### Instructions to follow
Please output exactly the lines of the material from the first through the line containing "The two are", and nothing more.

________________

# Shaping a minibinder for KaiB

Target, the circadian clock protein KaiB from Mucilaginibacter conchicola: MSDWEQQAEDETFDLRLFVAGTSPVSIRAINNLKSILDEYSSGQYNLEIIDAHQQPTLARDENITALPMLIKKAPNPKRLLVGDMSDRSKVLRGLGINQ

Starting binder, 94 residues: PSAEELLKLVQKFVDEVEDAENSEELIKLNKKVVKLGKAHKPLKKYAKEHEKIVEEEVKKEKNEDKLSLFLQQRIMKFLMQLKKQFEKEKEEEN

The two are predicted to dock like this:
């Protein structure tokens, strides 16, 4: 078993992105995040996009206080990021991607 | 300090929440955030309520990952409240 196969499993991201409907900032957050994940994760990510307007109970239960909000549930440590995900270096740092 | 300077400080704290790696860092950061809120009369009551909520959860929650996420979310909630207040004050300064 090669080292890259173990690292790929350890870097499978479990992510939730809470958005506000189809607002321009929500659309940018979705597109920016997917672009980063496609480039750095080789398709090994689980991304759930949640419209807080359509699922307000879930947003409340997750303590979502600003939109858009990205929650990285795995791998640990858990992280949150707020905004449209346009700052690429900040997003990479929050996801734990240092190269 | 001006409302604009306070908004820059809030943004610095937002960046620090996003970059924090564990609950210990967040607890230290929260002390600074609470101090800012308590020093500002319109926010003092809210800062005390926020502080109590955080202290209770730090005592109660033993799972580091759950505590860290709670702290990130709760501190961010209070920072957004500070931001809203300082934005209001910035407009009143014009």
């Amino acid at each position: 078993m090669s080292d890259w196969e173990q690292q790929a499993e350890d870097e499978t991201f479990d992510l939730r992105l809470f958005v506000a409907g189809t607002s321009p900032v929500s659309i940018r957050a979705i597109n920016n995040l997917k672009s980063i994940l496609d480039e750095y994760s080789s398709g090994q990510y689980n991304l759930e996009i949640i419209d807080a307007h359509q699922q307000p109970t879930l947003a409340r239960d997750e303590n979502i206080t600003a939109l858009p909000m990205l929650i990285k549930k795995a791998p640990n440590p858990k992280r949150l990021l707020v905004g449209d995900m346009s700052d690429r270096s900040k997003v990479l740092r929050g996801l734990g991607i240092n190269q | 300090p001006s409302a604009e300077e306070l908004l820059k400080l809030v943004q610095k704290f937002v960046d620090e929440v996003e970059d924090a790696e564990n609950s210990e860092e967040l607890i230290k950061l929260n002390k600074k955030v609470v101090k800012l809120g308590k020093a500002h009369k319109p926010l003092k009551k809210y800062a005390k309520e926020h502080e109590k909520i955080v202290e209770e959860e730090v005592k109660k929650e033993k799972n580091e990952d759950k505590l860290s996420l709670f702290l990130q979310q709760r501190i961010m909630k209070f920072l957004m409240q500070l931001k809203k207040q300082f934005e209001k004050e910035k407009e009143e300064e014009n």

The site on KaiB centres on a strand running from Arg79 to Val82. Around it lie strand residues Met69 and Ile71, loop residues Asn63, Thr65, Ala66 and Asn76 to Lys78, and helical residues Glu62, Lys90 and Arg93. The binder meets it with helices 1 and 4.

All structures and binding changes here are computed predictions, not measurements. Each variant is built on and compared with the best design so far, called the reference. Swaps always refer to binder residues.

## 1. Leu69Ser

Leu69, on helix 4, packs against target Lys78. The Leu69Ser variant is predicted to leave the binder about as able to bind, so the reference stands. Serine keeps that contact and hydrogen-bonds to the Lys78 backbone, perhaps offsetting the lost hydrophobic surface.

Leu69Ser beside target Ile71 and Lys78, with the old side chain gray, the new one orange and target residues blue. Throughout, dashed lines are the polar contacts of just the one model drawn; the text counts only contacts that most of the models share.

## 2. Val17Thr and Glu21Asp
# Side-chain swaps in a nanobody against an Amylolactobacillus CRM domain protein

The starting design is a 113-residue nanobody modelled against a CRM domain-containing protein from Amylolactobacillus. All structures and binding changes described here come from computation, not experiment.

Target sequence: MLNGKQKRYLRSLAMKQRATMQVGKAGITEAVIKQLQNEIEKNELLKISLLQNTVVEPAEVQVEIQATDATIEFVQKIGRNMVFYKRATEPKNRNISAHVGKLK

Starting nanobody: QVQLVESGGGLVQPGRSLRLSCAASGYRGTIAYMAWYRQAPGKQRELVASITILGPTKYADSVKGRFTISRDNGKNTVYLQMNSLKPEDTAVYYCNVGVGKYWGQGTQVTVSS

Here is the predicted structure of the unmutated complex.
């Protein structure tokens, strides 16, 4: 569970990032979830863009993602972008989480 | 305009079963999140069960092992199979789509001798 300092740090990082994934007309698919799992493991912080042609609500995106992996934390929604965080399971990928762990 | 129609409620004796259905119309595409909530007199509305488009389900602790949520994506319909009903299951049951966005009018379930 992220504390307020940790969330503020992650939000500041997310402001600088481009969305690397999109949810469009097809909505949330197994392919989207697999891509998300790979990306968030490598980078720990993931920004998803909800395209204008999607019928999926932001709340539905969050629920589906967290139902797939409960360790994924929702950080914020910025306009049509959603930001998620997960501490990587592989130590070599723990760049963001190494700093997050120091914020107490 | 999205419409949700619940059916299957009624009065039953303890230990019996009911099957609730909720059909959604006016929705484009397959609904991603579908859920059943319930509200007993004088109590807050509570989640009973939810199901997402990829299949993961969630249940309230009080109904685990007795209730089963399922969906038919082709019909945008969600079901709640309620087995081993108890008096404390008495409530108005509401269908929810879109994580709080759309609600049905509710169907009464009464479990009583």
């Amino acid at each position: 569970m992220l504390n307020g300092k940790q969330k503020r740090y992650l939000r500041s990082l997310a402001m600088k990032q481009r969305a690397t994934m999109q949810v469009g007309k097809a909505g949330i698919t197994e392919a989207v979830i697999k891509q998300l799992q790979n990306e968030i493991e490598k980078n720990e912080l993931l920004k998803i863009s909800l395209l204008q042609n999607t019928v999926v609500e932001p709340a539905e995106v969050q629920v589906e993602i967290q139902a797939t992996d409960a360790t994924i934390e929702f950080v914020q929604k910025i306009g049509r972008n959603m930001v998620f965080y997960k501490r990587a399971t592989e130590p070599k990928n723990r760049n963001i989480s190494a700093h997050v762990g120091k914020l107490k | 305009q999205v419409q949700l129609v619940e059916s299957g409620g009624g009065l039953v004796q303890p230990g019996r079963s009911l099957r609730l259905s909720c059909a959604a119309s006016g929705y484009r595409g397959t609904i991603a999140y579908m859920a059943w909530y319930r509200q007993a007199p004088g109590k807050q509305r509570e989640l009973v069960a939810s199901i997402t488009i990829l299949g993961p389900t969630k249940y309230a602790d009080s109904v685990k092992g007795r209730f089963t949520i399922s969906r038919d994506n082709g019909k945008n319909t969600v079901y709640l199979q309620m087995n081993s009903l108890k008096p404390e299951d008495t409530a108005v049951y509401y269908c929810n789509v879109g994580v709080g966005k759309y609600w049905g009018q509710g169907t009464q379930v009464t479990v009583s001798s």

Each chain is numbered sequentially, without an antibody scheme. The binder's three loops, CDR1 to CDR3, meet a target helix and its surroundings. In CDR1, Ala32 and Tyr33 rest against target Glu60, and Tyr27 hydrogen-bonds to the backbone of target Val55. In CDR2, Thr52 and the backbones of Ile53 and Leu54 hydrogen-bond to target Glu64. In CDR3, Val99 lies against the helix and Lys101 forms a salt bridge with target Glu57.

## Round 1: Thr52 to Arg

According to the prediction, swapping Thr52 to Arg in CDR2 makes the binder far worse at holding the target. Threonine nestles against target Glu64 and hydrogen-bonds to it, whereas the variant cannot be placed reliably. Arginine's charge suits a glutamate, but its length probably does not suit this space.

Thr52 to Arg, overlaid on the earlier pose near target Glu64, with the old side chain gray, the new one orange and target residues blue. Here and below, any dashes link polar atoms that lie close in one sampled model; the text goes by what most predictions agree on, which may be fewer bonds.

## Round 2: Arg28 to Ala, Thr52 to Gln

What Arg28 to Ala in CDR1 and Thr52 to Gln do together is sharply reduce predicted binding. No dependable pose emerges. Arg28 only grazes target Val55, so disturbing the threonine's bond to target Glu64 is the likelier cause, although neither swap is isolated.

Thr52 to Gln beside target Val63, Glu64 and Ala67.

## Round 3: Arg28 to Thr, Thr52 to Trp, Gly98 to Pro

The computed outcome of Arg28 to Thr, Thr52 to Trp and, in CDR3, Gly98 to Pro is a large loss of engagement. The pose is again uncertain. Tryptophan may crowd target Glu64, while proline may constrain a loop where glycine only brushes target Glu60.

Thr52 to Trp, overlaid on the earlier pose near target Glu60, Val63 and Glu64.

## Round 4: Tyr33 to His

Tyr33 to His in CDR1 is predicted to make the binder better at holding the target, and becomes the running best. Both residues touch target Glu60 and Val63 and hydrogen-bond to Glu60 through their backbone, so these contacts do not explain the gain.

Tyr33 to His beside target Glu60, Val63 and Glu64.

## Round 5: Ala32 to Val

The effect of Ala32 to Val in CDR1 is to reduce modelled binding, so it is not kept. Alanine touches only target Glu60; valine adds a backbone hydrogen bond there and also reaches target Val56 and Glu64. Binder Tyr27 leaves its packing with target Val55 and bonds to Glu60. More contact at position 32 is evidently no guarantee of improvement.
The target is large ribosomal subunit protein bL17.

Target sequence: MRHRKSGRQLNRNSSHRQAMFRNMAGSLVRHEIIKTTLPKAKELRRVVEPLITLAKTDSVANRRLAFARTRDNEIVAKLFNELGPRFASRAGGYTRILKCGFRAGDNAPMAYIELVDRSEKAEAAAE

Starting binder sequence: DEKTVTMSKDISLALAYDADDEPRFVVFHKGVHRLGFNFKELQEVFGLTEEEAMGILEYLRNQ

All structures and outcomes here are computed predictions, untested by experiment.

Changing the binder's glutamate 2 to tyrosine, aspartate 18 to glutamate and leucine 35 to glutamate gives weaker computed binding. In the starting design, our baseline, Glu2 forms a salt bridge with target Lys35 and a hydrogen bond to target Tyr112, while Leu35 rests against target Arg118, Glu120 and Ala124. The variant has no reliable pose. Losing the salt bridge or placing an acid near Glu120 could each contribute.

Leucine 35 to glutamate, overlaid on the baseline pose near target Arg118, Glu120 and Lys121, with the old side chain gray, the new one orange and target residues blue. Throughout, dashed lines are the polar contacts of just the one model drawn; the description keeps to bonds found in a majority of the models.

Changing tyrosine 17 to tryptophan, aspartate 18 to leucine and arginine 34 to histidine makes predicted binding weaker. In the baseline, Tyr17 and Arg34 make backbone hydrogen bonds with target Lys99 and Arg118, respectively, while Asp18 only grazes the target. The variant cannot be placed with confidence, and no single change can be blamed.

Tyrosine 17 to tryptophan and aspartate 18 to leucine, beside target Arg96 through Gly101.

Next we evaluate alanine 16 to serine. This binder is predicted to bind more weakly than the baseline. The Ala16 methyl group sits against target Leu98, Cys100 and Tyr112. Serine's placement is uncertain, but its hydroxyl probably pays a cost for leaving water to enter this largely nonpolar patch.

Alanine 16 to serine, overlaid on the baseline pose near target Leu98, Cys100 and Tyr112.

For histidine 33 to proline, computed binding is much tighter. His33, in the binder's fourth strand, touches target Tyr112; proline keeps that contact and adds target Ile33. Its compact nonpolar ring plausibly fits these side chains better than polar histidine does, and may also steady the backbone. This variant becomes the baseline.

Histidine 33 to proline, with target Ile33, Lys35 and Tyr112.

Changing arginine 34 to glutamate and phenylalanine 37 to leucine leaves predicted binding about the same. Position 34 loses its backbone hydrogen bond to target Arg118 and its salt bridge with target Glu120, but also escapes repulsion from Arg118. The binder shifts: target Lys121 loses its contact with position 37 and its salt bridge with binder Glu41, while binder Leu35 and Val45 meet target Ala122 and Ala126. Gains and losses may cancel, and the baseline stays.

________________

### Reply
# Shaping a minibinder for KaiB

Target, the circadian clock protein KaiB from Mucilaginibacter conchicola: MSDWEQQAEDETFDLRLFVAGTSPVSIRAINNLKSILDEYSSGQYNLEIIDAHQQPTLARDENITALPMLIKKAPNPKRLLVGDMSDRSKVLRGLGINQ

Starting binder, 94 residues: PSAEELLKLVQKFVDEVEDAENSEELIKLNKKVVKLGKAHKPLKKYAKEHEKIVEEEVKKEKNEDKLSLFLQQRIMKFLMQLKKQFEKEKEEEN

The two are predicted to dock like this:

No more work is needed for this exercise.